Dataset excerpts:

╭──

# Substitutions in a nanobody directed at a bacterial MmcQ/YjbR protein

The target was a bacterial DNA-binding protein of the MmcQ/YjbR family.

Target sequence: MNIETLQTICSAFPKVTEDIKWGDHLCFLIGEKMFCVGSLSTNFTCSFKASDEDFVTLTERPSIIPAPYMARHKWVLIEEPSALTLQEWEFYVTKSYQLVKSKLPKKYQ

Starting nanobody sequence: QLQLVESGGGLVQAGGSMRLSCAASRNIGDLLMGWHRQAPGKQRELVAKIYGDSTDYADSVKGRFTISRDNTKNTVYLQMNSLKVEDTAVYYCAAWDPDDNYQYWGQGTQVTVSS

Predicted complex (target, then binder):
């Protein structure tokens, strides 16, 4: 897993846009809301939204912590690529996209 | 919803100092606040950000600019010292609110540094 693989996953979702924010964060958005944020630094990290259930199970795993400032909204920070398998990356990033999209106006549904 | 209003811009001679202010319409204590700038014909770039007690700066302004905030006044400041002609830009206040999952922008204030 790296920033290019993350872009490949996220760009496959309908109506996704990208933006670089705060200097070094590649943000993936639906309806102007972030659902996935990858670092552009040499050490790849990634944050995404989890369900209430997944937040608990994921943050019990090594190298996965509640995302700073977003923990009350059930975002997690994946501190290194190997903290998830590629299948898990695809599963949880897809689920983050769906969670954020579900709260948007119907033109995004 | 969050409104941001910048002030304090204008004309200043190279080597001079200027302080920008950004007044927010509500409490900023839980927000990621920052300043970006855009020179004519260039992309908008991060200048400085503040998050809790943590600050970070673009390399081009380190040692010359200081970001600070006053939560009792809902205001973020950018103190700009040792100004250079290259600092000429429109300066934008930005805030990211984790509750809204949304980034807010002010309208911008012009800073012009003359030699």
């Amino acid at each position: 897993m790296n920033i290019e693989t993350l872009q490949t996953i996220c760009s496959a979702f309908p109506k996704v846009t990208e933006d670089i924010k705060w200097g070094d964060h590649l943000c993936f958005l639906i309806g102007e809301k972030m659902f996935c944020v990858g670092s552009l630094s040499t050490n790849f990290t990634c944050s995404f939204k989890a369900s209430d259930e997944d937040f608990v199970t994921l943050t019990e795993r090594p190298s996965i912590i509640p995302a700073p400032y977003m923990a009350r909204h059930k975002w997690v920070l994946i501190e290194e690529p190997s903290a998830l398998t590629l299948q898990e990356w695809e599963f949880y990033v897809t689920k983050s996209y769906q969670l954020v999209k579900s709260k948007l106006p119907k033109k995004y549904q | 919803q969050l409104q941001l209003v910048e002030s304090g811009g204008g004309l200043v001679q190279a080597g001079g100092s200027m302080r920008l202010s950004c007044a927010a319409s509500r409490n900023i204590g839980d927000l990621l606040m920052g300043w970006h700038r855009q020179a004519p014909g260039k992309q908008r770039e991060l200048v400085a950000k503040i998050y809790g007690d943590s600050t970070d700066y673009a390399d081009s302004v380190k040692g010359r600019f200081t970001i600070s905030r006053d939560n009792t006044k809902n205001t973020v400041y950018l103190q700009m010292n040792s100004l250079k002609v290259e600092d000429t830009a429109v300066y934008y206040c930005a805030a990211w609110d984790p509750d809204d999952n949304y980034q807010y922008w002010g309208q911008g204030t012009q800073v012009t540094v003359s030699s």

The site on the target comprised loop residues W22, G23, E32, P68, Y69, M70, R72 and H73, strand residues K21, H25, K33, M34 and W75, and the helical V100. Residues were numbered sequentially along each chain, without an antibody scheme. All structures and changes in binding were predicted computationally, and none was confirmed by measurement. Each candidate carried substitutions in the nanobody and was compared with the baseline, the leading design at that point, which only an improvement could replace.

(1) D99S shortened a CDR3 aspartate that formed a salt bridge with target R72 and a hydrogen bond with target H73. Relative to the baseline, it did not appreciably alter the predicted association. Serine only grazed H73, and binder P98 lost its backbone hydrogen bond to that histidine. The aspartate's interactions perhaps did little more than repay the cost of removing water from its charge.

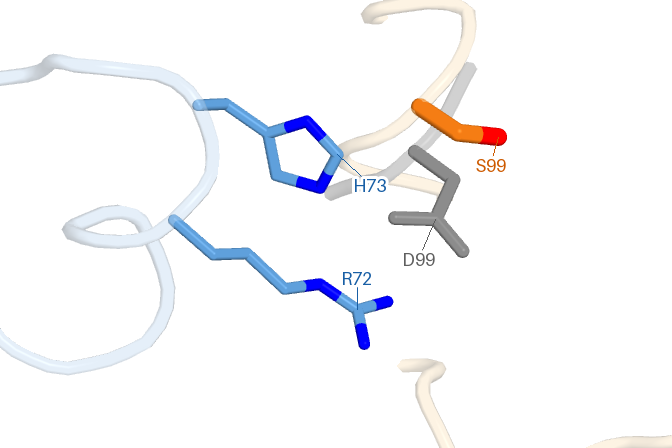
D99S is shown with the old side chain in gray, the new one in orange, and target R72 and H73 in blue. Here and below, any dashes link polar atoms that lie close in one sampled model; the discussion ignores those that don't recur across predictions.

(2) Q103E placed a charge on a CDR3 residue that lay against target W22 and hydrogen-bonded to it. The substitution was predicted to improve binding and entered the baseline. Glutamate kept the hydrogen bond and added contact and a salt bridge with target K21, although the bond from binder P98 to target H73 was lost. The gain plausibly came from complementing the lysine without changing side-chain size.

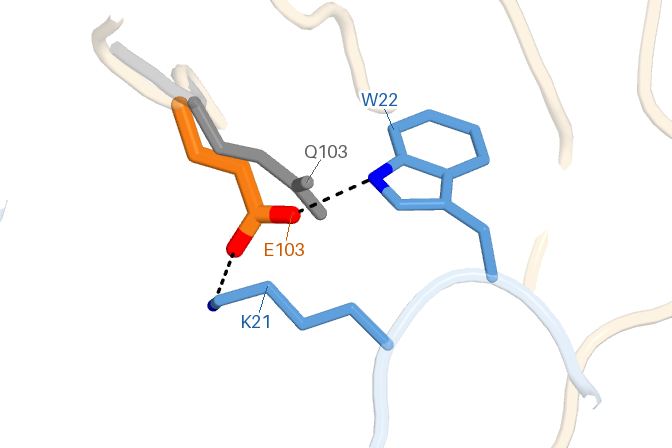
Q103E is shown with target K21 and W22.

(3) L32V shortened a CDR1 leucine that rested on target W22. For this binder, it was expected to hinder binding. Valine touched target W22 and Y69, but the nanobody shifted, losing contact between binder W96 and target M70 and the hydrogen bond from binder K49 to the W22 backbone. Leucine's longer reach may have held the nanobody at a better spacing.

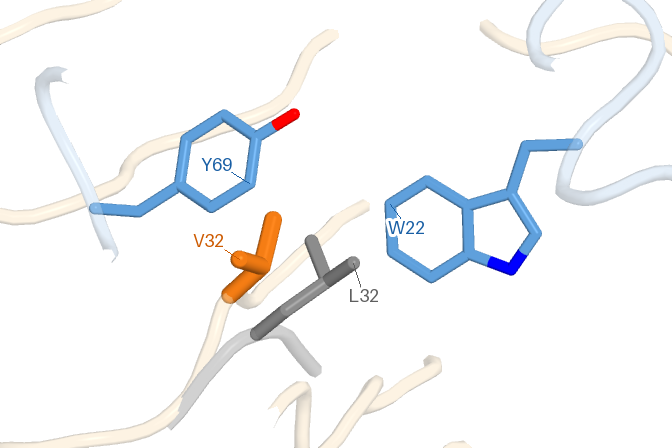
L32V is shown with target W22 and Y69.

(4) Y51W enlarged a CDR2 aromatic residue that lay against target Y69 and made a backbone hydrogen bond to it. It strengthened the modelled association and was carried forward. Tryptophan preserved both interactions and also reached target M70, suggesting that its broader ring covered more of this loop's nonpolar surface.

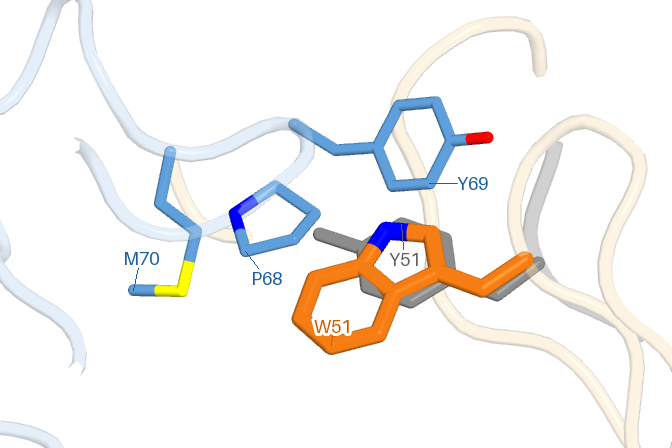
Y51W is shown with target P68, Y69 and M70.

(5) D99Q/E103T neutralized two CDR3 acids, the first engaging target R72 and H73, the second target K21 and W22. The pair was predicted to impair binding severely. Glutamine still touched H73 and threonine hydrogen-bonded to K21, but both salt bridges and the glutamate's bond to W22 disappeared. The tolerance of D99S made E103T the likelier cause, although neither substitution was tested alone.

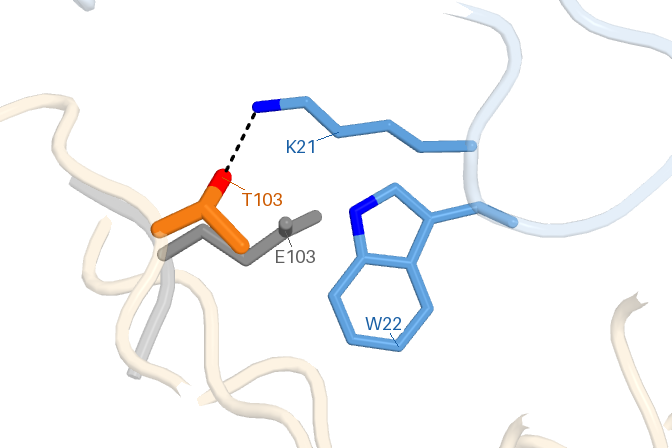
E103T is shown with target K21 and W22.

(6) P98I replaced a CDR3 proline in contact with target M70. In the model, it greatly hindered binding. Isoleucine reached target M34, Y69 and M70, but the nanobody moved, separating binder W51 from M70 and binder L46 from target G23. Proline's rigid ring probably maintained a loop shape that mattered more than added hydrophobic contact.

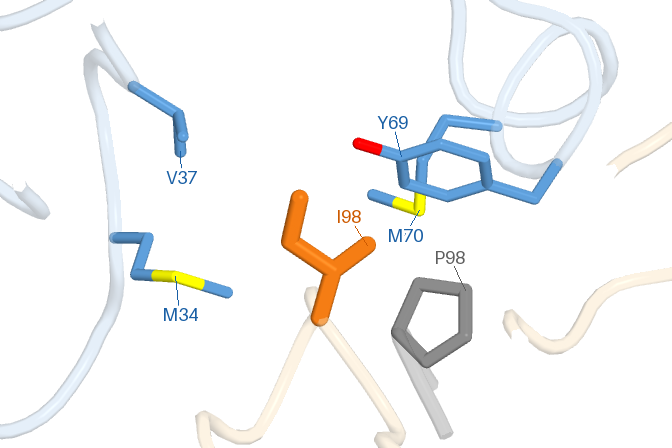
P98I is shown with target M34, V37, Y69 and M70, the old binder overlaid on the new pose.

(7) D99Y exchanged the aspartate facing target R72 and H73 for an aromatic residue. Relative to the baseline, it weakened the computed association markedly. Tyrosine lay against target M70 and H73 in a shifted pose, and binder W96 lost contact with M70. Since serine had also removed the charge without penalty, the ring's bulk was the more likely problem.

╰──

**To do**:
All pictures are to be skipped. Output, word for word, the lines in the data above starting at the line containing "E103T is shown with target K21 and W22." and ending at the line containing "P98I is shown".

**Result**:
E103T is shown with target K21 and W22.

(6) P98I replaced a CDR3 proline in contact with target M70. In the model, it greatly hindered binding. Isoleucine reached target M34, Y69 and M70, but the nanobody moved, separating binder W51 from M70 and binder L46 from target G23. Proline's rigid ring probably maintained a loop shape that mattered more than added hydrophobic contact.

P98I is shown with target M34, V37, Y69 and M70, the old binder overlaid on the new pose.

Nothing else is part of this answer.